Omitting all images, set down every line below exactly as it appears.
++++ Supplied records
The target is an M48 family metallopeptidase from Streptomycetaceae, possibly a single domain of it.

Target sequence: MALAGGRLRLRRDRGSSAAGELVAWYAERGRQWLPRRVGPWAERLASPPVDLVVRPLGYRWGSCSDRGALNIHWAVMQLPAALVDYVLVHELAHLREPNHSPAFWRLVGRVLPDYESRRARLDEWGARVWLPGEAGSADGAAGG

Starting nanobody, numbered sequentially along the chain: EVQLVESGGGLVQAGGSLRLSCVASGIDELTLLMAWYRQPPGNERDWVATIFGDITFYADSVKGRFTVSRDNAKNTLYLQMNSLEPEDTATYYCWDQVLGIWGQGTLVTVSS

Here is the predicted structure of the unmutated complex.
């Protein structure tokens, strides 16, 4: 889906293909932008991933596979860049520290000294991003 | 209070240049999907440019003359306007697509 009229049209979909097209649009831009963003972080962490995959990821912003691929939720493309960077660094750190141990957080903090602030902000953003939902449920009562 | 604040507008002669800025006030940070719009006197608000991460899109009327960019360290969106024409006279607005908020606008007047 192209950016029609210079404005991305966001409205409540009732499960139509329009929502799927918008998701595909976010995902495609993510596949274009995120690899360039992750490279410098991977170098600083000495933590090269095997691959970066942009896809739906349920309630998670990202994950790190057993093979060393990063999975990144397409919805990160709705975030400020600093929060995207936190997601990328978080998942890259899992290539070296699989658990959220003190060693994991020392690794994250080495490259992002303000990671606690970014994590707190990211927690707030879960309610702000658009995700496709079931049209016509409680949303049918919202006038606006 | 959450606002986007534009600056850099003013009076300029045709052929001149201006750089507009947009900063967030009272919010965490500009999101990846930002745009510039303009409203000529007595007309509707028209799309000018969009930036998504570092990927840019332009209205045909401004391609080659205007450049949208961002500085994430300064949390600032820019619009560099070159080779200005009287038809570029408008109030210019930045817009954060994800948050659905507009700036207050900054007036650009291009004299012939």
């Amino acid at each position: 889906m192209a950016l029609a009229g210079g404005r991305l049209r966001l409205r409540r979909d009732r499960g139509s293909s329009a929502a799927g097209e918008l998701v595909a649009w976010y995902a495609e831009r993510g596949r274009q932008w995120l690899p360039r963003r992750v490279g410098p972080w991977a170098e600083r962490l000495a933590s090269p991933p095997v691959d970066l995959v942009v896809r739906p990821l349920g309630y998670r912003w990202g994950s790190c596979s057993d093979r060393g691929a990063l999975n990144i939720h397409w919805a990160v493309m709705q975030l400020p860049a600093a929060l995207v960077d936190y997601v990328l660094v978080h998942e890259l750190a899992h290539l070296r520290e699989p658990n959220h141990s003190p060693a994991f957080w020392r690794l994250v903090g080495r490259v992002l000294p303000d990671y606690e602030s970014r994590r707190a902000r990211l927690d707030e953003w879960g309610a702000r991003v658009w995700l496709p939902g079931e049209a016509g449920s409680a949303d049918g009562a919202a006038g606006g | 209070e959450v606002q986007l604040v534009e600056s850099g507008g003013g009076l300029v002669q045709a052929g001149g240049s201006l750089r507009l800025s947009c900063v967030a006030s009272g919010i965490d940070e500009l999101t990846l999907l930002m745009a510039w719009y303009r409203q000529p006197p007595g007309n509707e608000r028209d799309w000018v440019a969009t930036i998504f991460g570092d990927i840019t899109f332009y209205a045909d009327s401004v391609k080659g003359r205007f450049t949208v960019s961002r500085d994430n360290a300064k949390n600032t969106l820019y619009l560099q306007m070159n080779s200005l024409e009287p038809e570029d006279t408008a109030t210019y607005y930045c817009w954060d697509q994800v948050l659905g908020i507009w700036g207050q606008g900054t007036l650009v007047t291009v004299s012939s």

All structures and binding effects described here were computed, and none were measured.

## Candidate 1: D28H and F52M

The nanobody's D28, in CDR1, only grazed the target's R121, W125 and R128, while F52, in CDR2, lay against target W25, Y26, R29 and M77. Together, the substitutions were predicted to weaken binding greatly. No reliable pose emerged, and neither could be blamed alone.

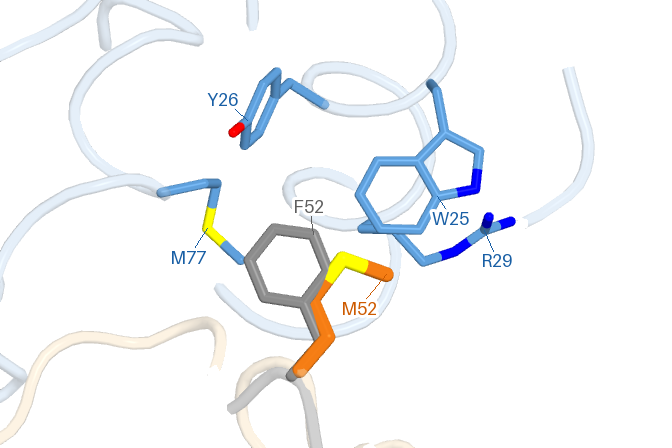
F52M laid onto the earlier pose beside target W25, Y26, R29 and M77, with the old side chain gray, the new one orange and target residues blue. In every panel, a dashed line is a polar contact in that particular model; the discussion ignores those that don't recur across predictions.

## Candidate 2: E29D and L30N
++++++++
## Solution for this problem
The target is an M48 family metallopeptidase from Streptomycetaceae, possibly a single domain of it.

Target sequence: MALAGGRLRLRRDRGSSAAGELVAWYAERGRQWLPRRVGPWAERLASPPVDLVVRPLGYRWGSCSDRGALNIHWAVMQLPAALVDYVLVHELAHLREPNHSPAFWRLVGRVLPDYESRRARLDEWGARVWLPGEAGSADGAAGG

Starting nanobody, numbered sequentially along the chain: EVQLVESGGGLVQAGGSLRLSCVASGIDELTLLMAWYRQPPGNERDWVATIFGDITFYADSVKGRFTVSRDNAKNTLYLQMNSLEPEDTATYYCWDQVLGIWGQGTLVTVSS

Here is the predicted structure of the unmutated complex.
């Protein structure tokens, strides 16, 4: 889906293909932008991933596979860049520290000294991003 | 209070240049999907440019003359306007697509 009229049209979909097209649009831009963003972080962490995959990821912003691929939720493309960077660094750190141990957080903090602030902000953003939902449920009562 | 604040507008002669800025006030940070719009006197608000991460899109009327960019360290969106024409006279607005908020606008007047 192209950016029609210079404005991305966001409205409540009732499960139509329009929502799927918008998701595909976010995902495609993510596949274009995120690899360039992750490279410098991977170098600083000495933590090269095997691959970066942009896809739906349920309630998670990202994950790190057993093979060393990063999975990144397409919805990160709705975030400020600093929060995207936190997601990328978080998942890259899992290539070296699989658990959220003190060693994991020392690794994250080495490259992002303000990671606690970014994590707190990211927690707030879960309610702000658009995700496709079931049209016509409680949303049918919202006038606006 | 959450606002986007534009600056850099003013009076300029045709052929001149201006750089507009947009900063967030009272919010965490500009999101990846930002745009510039303009409203000529007595007309509707028209799309000018969009930036998504570092990927840019332009209205045909401004391609080659205007450049949208961002500085994430300064949390600032820019619009560099070159080779200005009287038809570029408008109030210019930045817009954060994800948050659905507009700036207050900054007036650009291009004299012939």
């Amino acid at each position: 889906m192209a950016l029609a009229g210079g404005r991305l049209r966001l409205r409540r979909d009732r499960g139509s293909s329009a929502a799927g097209e918008l998701v595909a649009w976010y995902a495609e831009r993510g596949r274009q932008w995120l690899p360039r963003r992750v490279g410098p972080w991977a170098e600083r962490l000495a933590s090269p991933p095997v691959d970066l995959v942009v896809r739906p990821l349920g309630y998670r912003w990202g994950s790190c596979s057993d093979r060393g691929a990063l999975n990144i939720h397409w919805a990160v493309m709705q975030l400020p860049a600093a929060l995207v960077d936190y997601v990328l660094v978080h998942e890259l750190a899992h290539l070296r520290e699989p658990n959220h141990s003190p060693a994991f957080w020392r690794l994250v903090g080495r490259v992002l000294p303000d990671y606690e602030s970014r994590r707190a902000r990211l927690d707030e953003w879960g309610a702000r991003v658009w995700l496709p939902g079931e049209a016509g449920s409680a949303d049918g009562a919202a006038g606006g | 209070e959450v606002q986007l604040v534009e600056s850099g507008g003013g009076l300029v002669q045709a052929g001149g240049s201006l750089r507009l800025s947009c900063v967030a006030s009272g919010i965490d940070e500009l999101t990846l999907l930002m745009a510039w719009y303009r409203q000529p006197p007595g007309n509707e608000r028209d799309w000018v440019a969009t930036i998504f991460g570092d990927i840019t899109f332009y209205a045909d009327s401004v391609k080659g003359r205007f450049t949208v960019s961002r500085d994430n360290a300064k949390n600032t969106l820019y619009l560099q306007m070159n080779s200005l024409e009287p038809e570029d006279t408008a109030t210019y607005y930045c817009w954060d697509q994800v948050l659905g908020i507009w700036g207050q606008g900054t007036l650009v007047t291009v004299s012939s």

All structures and binding effects described here were computed, and none were measured.

## Candidate 1: D28H and F52M

The nanobody's D28, in CDR1, only grazed the target's R121, W125 and R128, while F52, in CDR2, lay against target W25, Y26, R29 and M77. Together, the substitutions were predicted to weaken binding greatly. No reliable pose emerged, and neither could be blamed alone.

F52M laid onto the earlier pose beside target W25, Y26, R29 and M77, with the old side chain gray, the new one orange and target residues blue. In every panel, a dashed line is a polar contact in that particular model; the discussion ignores those that don't recur across predictions.

## Candidate 2: E29D and L30N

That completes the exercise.